The Revenue Commissioners may exclude traders who do not fulfil certain conditions and requirements from using this scheme.
- provides for postponed accounting for VAT on imports from non-EU countries
- enables you to account for import VAT on your VAT return
- allows you to reclaim VAT at the same time as it is declared in a return. This is subject to normal rules on deductibility.
The Revenue Commissioners may exclude traders who do not fulfil certain conditions and requirements from postponed accounting. The conditions and requirements which must be fulfilled will include compliance with tax and customs law. A business may also be required to satisfy Revenue of the viability of their business operations and their capacity to pay their VAT liabilities.
How to use postponed accounting
To use postponed accounting, an importer should enter a code on the import declaration. This code will allow the VAT on import liability to be accounted for by the importer in their VAT Return. The VAT Return will contain new boxes (fields) to capture this information. If an importer wishes to pay VAT at the time of importation, the relevant code should not be entered. You will find further information about how to use the scheme in Postponed accounting.
All persons registered for VAT and Customs and Excise (C and E) at 11:00pm on 31 December 2020 are automatically entitled to avail of Postponed Accounting. In order to use postponed accounting, you must enter certain codes on your import declarations. You will find further information in Payment of Import Duties for UK Imports.
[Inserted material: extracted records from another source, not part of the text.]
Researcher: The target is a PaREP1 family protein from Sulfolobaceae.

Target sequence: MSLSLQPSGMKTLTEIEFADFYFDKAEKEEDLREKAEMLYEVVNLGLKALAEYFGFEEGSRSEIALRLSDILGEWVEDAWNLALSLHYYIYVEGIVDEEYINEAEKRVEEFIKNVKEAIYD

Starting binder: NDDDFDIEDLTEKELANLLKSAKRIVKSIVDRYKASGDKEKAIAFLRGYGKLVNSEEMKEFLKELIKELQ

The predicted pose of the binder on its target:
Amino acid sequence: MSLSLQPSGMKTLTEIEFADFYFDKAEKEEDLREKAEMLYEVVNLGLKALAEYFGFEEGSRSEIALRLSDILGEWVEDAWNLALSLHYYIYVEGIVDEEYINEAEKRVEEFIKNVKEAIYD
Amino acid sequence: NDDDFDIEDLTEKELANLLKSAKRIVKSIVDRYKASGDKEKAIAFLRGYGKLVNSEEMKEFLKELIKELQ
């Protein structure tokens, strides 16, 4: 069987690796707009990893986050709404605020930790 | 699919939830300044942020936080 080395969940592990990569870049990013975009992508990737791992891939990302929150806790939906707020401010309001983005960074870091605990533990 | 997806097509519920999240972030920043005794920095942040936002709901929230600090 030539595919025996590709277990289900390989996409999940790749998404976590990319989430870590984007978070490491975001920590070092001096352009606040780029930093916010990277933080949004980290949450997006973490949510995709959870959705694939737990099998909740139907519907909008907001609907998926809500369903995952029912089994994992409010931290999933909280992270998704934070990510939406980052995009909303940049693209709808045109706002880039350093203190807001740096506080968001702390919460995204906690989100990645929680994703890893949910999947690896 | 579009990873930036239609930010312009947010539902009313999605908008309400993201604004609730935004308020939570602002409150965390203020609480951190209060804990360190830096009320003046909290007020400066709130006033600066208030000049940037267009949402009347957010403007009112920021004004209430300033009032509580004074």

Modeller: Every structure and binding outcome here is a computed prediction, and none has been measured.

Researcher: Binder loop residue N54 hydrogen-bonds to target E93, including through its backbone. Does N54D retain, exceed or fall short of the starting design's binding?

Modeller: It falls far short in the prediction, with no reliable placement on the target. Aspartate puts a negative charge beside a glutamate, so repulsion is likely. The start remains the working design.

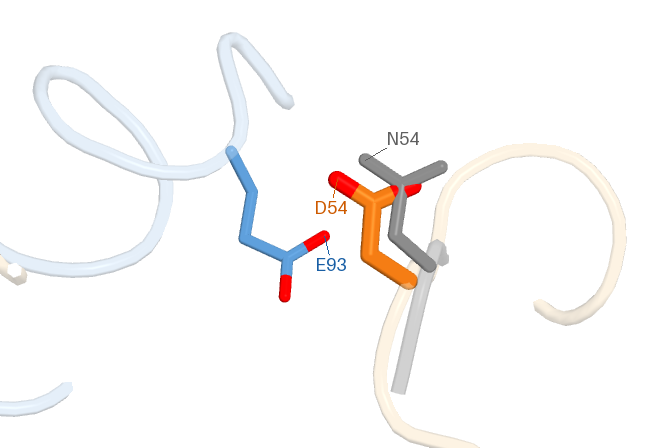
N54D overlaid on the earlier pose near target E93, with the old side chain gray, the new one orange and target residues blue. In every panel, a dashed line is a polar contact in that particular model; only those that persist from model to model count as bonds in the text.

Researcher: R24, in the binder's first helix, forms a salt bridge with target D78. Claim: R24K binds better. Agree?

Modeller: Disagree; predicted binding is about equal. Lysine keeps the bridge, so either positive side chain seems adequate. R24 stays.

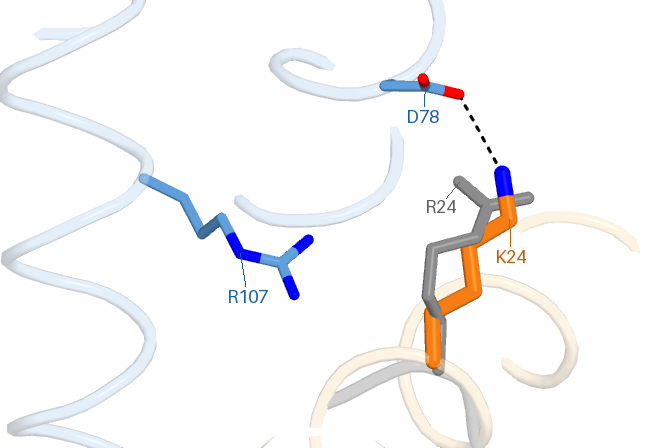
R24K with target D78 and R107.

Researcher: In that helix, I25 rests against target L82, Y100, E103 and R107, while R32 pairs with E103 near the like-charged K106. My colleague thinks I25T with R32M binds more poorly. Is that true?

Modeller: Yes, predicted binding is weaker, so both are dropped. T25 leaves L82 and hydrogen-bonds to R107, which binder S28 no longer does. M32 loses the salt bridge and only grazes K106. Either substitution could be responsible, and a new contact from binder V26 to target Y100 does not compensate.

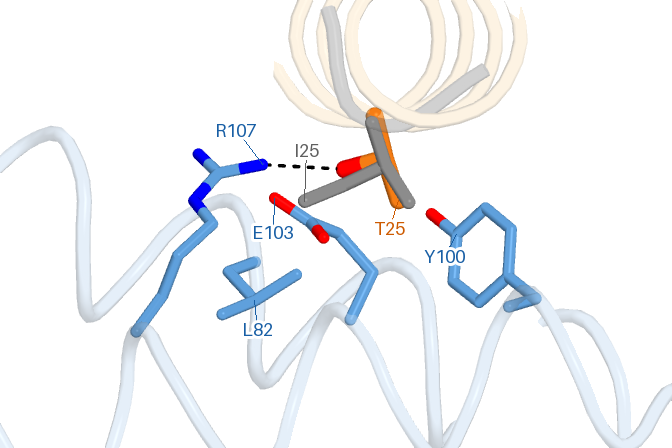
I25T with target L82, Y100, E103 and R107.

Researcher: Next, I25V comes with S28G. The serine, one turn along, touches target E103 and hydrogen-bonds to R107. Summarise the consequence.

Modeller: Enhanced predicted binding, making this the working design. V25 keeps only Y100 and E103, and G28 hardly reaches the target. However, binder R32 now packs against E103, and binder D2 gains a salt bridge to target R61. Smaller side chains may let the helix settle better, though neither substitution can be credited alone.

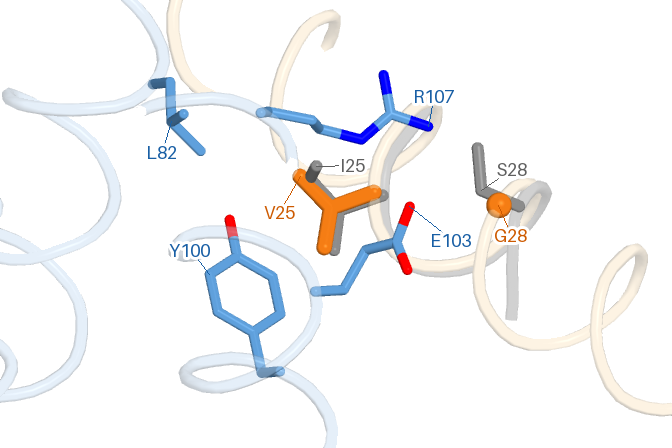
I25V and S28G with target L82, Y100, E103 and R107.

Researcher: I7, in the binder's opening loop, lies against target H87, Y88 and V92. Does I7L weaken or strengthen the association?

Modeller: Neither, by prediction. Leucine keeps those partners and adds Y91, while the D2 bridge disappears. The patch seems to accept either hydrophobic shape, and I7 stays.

Where a trader is excluded by Revenue from the postponed accounting scheme, the code should not be entered on the import declaration. In that case, VAT will have to be accounted for and paid on importation. Customs staff will ensure that any importer who has been excluded is not allowed to avail of the scheme.
Postponed Accounting will not apply to goods purchased from Northern Ireland. These purchases will be treated as EU intra-community acquisitions as at present.
The VAT Return and Annual Return of Trading Details (VAT RTD) will require additional entries relating to postponed accounting. The amended VAT Return and VAT RTD applies for all VAT periods or accounting periods commencing from 1 January 2021.